## Problem:
Extract every line below that contains the word "kept".

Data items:
════════
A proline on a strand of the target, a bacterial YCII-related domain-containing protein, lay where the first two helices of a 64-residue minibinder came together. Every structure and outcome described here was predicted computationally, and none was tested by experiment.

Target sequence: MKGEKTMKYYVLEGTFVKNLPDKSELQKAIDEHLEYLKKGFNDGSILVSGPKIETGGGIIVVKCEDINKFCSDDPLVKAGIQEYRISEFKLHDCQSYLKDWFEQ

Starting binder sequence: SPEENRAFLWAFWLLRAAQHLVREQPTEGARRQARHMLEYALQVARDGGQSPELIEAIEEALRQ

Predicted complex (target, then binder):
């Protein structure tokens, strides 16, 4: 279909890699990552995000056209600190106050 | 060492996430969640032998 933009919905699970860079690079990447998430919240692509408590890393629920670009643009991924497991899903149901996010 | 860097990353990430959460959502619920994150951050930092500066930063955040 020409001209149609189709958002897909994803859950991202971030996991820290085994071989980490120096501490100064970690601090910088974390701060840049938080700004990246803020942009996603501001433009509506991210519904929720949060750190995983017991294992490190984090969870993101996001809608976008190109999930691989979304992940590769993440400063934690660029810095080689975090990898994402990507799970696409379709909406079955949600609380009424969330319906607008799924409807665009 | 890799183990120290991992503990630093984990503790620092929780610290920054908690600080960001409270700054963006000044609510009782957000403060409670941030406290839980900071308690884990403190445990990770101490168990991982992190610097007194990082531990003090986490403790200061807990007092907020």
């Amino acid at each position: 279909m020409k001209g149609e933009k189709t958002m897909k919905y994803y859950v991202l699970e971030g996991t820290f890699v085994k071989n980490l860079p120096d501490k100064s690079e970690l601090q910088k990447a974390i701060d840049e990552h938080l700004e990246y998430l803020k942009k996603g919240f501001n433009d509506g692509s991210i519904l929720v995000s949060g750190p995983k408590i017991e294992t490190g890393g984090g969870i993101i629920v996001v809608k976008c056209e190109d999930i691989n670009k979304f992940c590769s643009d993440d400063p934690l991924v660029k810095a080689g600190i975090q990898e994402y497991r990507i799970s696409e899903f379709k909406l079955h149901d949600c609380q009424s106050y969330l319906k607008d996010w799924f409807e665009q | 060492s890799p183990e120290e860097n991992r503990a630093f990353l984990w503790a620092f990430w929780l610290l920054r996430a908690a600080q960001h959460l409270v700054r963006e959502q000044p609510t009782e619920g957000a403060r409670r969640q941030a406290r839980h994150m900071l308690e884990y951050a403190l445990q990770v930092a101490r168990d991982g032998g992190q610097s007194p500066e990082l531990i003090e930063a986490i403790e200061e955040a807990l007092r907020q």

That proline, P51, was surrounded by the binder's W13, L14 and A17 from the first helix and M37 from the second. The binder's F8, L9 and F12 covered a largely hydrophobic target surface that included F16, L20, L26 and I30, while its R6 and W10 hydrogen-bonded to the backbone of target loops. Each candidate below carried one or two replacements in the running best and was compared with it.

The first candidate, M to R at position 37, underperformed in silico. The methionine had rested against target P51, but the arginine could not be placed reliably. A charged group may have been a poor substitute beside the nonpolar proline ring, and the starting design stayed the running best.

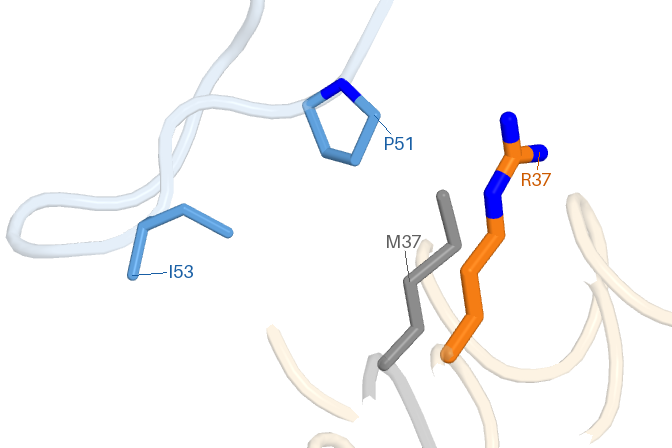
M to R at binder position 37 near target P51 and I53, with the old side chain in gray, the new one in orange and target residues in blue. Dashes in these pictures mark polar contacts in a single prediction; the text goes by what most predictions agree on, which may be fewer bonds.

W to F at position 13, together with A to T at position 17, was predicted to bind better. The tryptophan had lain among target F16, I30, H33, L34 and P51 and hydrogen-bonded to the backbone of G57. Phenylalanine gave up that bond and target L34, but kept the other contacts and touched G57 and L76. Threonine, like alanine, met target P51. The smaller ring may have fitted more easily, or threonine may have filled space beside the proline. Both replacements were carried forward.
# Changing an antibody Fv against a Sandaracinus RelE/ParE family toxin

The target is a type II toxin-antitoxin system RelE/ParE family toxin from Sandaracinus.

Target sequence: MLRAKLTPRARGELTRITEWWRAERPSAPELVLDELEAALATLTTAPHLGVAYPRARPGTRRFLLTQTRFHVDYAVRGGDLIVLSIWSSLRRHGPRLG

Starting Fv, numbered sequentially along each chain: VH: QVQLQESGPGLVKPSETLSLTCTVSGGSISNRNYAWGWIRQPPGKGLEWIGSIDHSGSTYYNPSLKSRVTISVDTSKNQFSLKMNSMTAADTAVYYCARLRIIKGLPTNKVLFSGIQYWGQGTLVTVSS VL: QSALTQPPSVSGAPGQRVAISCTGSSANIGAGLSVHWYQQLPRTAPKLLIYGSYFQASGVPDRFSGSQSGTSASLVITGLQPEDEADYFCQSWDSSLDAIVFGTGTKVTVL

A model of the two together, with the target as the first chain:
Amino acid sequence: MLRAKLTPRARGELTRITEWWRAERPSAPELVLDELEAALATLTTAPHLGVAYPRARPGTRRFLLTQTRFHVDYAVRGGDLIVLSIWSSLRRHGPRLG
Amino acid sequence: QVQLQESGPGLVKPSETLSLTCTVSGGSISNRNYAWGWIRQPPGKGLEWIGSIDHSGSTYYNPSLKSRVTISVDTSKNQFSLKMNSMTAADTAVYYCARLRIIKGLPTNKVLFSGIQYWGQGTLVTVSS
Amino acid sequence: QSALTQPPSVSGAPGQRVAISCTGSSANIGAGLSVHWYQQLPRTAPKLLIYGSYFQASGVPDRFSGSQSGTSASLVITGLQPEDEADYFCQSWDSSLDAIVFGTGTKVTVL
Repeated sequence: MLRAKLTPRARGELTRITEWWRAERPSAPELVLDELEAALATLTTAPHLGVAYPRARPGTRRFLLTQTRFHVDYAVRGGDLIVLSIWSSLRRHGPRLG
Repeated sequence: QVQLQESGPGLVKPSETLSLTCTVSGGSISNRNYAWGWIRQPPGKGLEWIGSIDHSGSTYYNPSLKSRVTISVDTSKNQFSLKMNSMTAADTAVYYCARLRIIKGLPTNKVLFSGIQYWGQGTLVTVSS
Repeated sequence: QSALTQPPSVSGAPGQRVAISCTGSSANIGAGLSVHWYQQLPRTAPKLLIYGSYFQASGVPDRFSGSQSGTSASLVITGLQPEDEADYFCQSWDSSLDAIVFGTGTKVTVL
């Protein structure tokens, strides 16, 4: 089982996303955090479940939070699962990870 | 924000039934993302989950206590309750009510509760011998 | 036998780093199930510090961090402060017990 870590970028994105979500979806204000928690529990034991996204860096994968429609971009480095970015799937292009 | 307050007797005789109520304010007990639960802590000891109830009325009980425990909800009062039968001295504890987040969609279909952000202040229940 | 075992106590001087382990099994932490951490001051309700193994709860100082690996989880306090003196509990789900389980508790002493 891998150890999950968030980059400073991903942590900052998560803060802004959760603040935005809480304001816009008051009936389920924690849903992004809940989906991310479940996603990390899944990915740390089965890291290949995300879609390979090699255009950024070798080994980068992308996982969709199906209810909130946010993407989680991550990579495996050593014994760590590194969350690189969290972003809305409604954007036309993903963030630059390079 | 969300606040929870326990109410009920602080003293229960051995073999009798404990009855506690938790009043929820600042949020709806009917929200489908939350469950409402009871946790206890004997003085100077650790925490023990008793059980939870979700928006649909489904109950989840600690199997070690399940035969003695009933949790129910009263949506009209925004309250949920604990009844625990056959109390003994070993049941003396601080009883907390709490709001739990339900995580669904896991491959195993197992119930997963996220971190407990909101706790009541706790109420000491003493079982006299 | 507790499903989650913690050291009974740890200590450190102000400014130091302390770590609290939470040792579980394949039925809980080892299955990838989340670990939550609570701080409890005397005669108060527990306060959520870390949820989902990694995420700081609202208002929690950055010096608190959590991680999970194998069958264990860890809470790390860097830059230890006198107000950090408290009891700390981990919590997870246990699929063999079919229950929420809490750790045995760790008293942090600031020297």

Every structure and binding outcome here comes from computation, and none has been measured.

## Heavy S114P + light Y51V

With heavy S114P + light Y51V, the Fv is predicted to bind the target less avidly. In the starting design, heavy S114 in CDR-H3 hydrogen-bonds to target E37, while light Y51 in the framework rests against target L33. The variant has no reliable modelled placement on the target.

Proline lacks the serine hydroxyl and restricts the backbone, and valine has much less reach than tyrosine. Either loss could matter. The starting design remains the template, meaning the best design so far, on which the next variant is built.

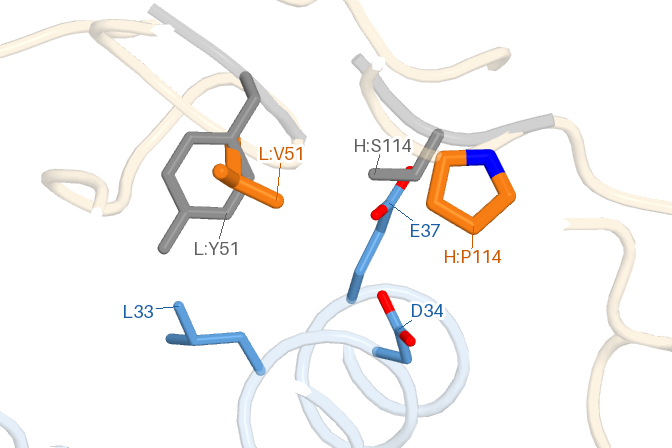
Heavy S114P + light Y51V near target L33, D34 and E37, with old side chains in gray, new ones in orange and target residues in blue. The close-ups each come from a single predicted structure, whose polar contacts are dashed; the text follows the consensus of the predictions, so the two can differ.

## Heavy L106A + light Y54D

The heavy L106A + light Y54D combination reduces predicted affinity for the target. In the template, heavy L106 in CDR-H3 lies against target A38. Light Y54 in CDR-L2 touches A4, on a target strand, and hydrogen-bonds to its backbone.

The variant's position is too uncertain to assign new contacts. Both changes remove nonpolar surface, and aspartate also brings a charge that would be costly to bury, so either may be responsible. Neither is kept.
════════
## Reply:
W to F at position 13, together with A to T at position 17, was predicted to bind better. The tryptophan had lain among target F16, I30, H33, L34 and P51 and hydrogen-bonded to the backbone of G57. Phenylalanine gave up that bond and target L34, but kept the other contacts and touched G57 and L76. Threonine, like alanine, met target P51. The smaller ring may have fitted more easily, or threonine may have filled space beside the proline. Both replacements were carried forward.
The variant's position is too uncertain to assign new contacts. Both changes remove nonpolar surface, and aspartate also brings a charge that would be costly to bury, so either may be responsible. Neither is kept.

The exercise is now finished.